+++ EXERCISE INPUT +++
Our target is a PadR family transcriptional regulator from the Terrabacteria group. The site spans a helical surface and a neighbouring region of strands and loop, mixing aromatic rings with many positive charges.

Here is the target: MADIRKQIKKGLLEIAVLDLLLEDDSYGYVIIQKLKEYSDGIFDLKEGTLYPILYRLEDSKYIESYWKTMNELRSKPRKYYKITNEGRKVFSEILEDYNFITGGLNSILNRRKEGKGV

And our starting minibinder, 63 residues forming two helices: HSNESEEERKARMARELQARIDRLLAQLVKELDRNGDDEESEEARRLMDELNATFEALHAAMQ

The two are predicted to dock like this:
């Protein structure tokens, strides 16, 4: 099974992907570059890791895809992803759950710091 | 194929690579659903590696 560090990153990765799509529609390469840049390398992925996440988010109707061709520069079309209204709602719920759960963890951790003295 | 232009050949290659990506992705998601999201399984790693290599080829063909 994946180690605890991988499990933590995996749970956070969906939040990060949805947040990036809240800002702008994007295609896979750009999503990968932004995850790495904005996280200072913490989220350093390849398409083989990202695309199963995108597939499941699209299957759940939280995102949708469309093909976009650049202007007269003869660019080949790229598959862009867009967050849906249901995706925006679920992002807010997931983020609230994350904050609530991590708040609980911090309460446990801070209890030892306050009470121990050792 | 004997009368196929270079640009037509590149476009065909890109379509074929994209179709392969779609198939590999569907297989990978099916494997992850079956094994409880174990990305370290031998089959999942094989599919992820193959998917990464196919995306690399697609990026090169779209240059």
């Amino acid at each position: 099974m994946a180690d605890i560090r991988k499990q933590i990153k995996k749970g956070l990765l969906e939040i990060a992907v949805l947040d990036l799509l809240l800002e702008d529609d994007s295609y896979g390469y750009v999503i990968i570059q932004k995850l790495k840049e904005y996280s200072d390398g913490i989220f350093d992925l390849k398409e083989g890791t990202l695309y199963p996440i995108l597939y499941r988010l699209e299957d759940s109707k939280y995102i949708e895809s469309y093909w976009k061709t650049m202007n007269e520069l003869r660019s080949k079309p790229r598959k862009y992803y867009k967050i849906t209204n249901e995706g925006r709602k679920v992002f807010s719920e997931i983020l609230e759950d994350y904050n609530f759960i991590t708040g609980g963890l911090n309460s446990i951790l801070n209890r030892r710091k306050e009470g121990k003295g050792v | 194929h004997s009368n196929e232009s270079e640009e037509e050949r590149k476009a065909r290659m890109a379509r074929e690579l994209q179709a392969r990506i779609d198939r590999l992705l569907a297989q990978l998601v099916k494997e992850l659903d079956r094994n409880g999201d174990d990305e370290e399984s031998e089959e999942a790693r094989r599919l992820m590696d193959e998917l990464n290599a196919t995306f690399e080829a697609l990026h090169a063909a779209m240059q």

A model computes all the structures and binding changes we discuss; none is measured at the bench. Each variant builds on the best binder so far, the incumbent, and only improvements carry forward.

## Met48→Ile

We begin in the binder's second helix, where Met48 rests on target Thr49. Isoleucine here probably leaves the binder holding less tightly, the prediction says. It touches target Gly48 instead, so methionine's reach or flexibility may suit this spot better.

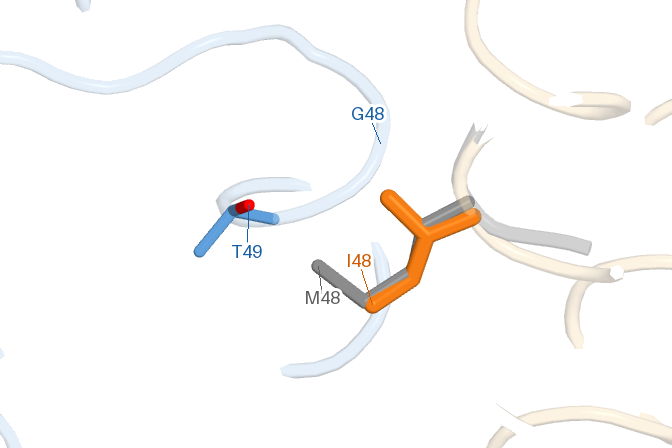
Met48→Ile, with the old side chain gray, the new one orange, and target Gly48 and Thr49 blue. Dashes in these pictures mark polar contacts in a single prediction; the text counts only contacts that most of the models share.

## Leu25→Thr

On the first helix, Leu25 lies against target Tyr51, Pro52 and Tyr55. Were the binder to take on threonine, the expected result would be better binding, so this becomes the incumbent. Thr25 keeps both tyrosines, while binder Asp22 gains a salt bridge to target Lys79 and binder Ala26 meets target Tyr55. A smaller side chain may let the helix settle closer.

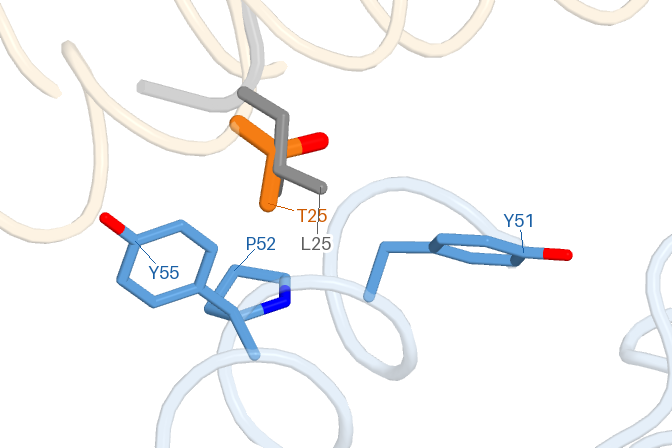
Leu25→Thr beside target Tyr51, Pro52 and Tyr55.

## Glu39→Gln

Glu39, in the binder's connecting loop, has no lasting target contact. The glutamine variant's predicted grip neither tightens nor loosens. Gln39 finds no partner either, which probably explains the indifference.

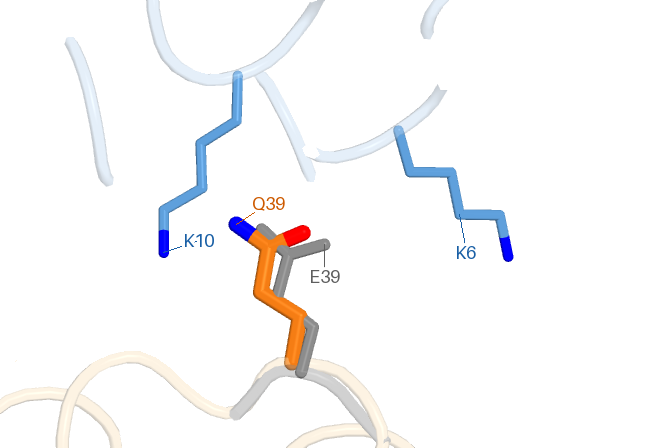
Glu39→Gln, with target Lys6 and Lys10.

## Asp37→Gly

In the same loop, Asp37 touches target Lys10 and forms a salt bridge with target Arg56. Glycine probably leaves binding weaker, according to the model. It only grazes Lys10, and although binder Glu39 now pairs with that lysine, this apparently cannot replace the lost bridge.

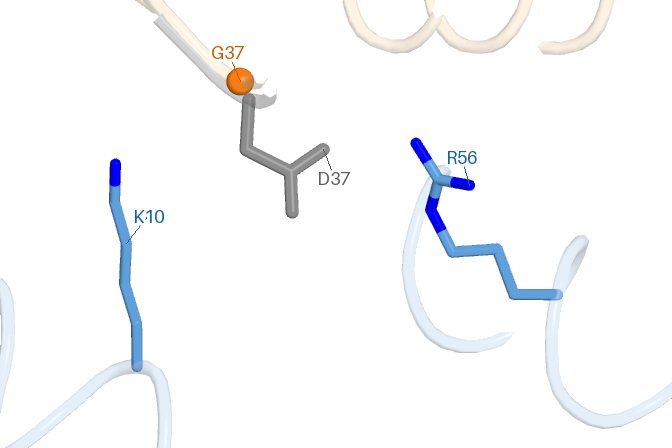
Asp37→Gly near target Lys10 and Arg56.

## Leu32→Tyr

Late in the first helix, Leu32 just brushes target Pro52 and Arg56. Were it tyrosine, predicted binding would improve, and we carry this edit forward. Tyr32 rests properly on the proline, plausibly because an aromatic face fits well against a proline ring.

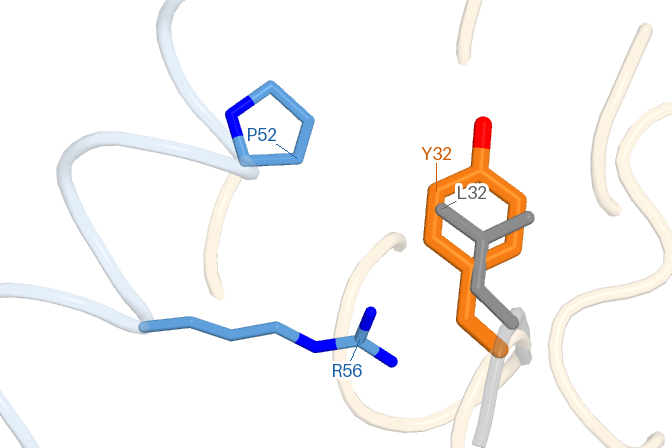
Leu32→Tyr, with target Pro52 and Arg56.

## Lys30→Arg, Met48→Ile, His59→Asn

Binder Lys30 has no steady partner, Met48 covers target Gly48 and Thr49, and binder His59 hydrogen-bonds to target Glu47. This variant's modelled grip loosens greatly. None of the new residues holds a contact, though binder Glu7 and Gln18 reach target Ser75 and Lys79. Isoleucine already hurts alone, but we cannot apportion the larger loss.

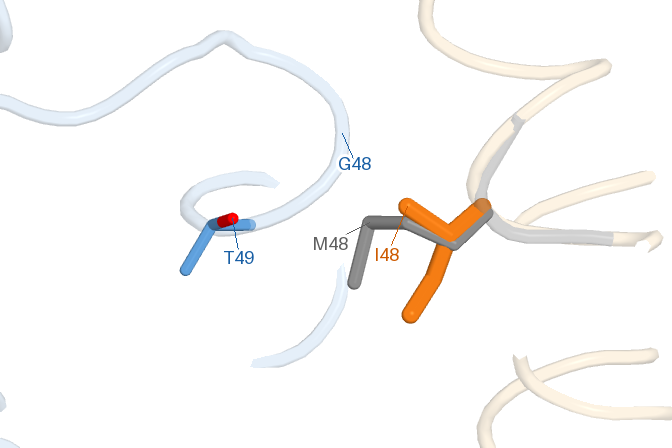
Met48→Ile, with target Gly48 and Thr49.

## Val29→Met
+++
**EXERCISE**
Repeat, exactly as they stand above, the lines from the line with "Met48→Ile, with the" to the line with "## Leu25→Thr", both lines included.

**TASK ANSWER**
Met48→Ile, with the old side chain gray, the new one orange, and target Gly48 and Thr49 blue. Dashes in these pictures mark polar contacts in a single prediction; the text counts only contacts that most of the models share.

## Leu25→Thr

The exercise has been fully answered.